### What is being asked
Exclude images, then output the remaining data verbatim.

Items from a data source
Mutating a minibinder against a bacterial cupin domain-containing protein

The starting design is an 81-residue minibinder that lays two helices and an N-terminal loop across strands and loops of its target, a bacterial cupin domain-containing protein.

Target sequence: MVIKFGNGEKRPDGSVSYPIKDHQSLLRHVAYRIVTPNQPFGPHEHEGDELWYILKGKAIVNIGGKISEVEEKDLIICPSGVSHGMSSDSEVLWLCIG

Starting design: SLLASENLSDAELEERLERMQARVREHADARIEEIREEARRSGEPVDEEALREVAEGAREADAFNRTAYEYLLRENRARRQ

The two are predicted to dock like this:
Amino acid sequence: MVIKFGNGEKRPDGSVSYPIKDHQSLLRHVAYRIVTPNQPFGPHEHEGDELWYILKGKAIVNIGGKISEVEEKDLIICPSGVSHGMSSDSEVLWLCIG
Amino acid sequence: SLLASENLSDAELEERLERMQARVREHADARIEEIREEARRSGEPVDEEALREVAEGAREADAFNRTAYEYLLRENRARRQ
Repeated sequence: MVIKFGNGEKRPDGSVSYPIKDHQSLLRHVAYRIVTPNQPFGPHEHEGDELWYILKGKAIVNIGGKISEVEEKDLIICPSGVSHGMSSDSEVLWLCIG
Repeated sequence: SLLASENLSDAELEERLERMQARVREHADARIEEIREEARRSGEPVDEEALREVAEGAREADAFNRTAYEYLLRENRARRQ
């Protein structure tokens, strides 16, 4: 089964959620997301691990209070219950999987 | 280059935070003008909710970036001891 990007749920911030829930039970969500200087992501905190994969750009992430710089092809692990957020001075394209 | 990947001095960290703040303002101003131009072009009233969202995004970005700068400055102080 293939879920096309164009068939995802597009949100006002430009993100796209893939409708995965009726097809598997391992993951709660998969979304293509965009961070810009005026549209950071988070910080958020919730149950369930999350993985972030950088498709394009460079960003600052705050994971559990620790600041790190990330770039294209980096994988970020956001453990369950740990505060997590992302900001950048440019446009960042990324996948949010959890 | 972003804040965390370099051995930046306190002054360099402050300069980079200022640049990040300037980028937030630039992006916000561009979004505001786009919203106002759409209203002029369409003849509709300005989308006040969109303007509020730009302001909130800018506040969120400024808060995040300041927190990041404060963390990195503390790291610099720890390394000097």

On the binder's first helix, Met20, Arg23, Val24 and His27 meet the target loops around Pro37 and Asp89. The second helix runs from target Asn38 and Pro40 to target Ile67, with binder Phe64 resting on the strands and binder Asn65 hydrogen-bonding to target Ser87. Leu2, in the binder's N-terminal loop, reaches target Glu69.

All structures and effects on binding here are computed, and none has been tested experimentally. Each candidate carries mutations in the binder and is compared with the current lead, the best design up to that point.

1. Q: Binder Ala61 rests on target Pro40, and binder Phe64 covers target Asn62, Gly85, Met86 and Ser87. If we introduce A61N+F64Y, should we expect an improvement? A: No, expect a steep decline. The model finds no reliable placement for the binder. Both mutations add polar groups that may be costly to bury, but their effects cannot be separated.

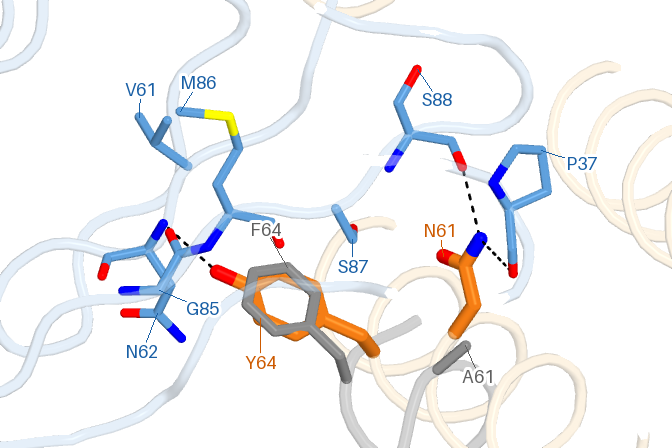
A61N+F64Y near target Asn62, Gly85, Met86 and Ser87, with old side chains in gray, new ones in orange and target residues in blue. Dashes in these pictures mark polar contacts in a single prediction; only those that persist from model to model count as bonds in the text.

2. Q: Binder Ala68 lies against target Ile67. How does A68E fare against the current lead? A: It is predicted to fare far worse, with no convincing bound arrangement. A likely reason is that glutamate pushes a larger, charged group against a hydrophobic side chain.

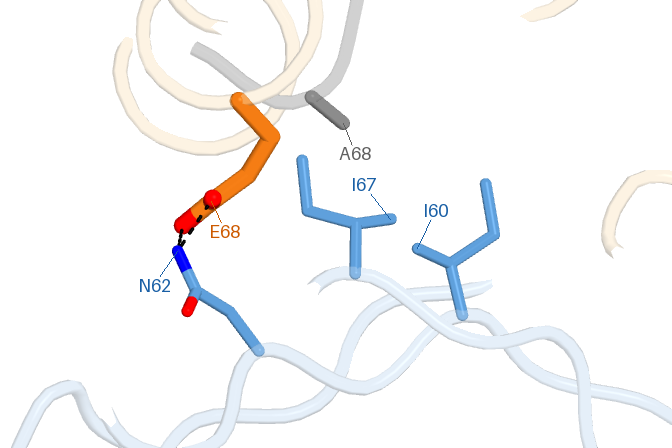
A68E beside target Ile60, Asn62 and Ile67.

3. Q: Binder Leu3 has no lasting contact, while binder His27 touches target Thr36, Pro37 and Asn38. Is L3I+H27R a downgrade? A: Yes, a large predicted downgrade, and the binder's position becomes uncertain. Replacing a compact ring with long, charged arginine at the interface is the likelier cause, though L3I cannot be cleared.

### Solved exercise
Mutating a minibinder against a bacterial cupin domain-containing protein

The starting design is an 81-residue minibinder that lays two helices and an N-terminal loop across strands and loops of its target, a bacterial cupin domain-containing protein.

Target sequence: MVIKFGNGEKRPDGSVSYPIKDHQSLLRHVAYRIVTPNQPFGPHEHEGDELWYILKGKAIVNIGGKISEVEEKDLIICPSGVSHGMSSDSEVLWLCIG

Starting design: SLLASENLSDAELEERLERMQARVREHADARIEEIREEARRSGEPVDEEALREVAEGAREADAFNRTAYEYLLRENRARRQ

The two are predicted to dock like this:
Amino acid sequence: MVIKFGNGEKRPDGSVSYPIKDHQSLLRHVAYRIVTPNQPFGPHEHEGDELWYILKGKAIVNIGGKISEVEEKDLIICPSGVSHGMSSDSEVLWLCIG
Amino acid sequence: SLLASENLSDAELEERLERMQARVREHADARIEEIREEARRSGEPVDEEALREVAEGAREADAFNRTAYEYLLRENRARRQ
Repeated sequence: MVIKFGNGEKRPDGSVSYPIKDHQSLLRHVAYRIVTPNQPFGPHEHEGDELWYILKGKAIVNIGGKISEVEEKDLIICPSGVSHGMSSDSEVLWLCIG
Repeated sequence: SLLASENLSDAELEERLERMQARVREHADARIEEIREEARRSGEPVDEEALREVAEGAREADAFNRTAYEYLLRENRARRQ
């Protein structure tokens, strides 16, 4: 089964959620997301691990209070219950999987 | 280059935070003008909710970036001891 990007749920911030829930039970969500200087992501905190994969750009992430710089092809692990957020001075394209 | 990947001095960290703040303002101003131009072009009233969202995004970005700068400055102080 293939879920096309164009068939995802597009949100006002430009993100796209893939409708995965009726097809598997391992993951709660998969979304293509965009961070810009005026549209950071988070910080958020919730149950369930999350993985972030950088498709394009460079960003600052705050994971559990620790600041790190990330770039294209980096994988970020956001453990369950740990505060997590992302900001950048440019446009960042990324996948949010959890 | 972003804040965390370099051995930046306190002054360099402050300069980079200022640049990040300037980028937030630039992006916000561009979004505001786009919203106002759409209203002029369409003849509709300005989308006040969109303007509020730009302001909130800018506040969120400024808060995040300041927190990041404060963390990195503390790291610099720890390394000097």

On the binder's first helix, Met20, Arg23, Val24 and His27 meet the target loops around Pro37 and Asp89. The second helix runs from target Asn38 and Pro40 to target Ile67, with binder Phe64 resting on the strands and binder Asn65 hydrogen-bonding to target Ser87. Leu2, in the binder's N-terminal loop, reaches target Glu69.

All structures and effects on binding here are computed, and none has been tested experimentally. Each candidate carries mutations in the binder and is compared with the current lead, the best design up to that point.

1. Q: Binder Ala61 rests on target Pro40, and binder Phe64 covers target Asn62, Gly85, Met86 and Ser87. If we introduce A61N+F64Y, should we expect an improvement? A: No, expect a steep decline. The model finds no reliable placement for the binder. Both mutations add polar groups that may be costly to bury, but their effects cannot be separated.

A61N+F64Y near target Asn62, Gly85, Met86 and Ser87, with old side chains in gray, new ones in orange and target residues in blue. Dashes in these pictures mark polar contacts in a single prediction; only those that persist from model to model count as bonds in the text.

2. Q: Binder Ala68 lies against target Ile67. How does A68E fare against the current lead? A: It is predicted to fare far worse, with no convincing bound arrangement. A likely reason is that glutamate pushes a larger, charged group against a hydrophobic side chain.

A68E beside target Ile60, Asn62 and Ile67.

3. Q: Binder Leu3 has no lasting contact, while binder His27 touches target Thr36, Pro37 and Asn38. Is L3I+H27R a downgrade? A: Yes, a large predicted downgrade, and the binder's position becomes uncertain. Replacing a compact ring with long, charged arginine at the interface is the likelier cause, though L3I cannot be cleared.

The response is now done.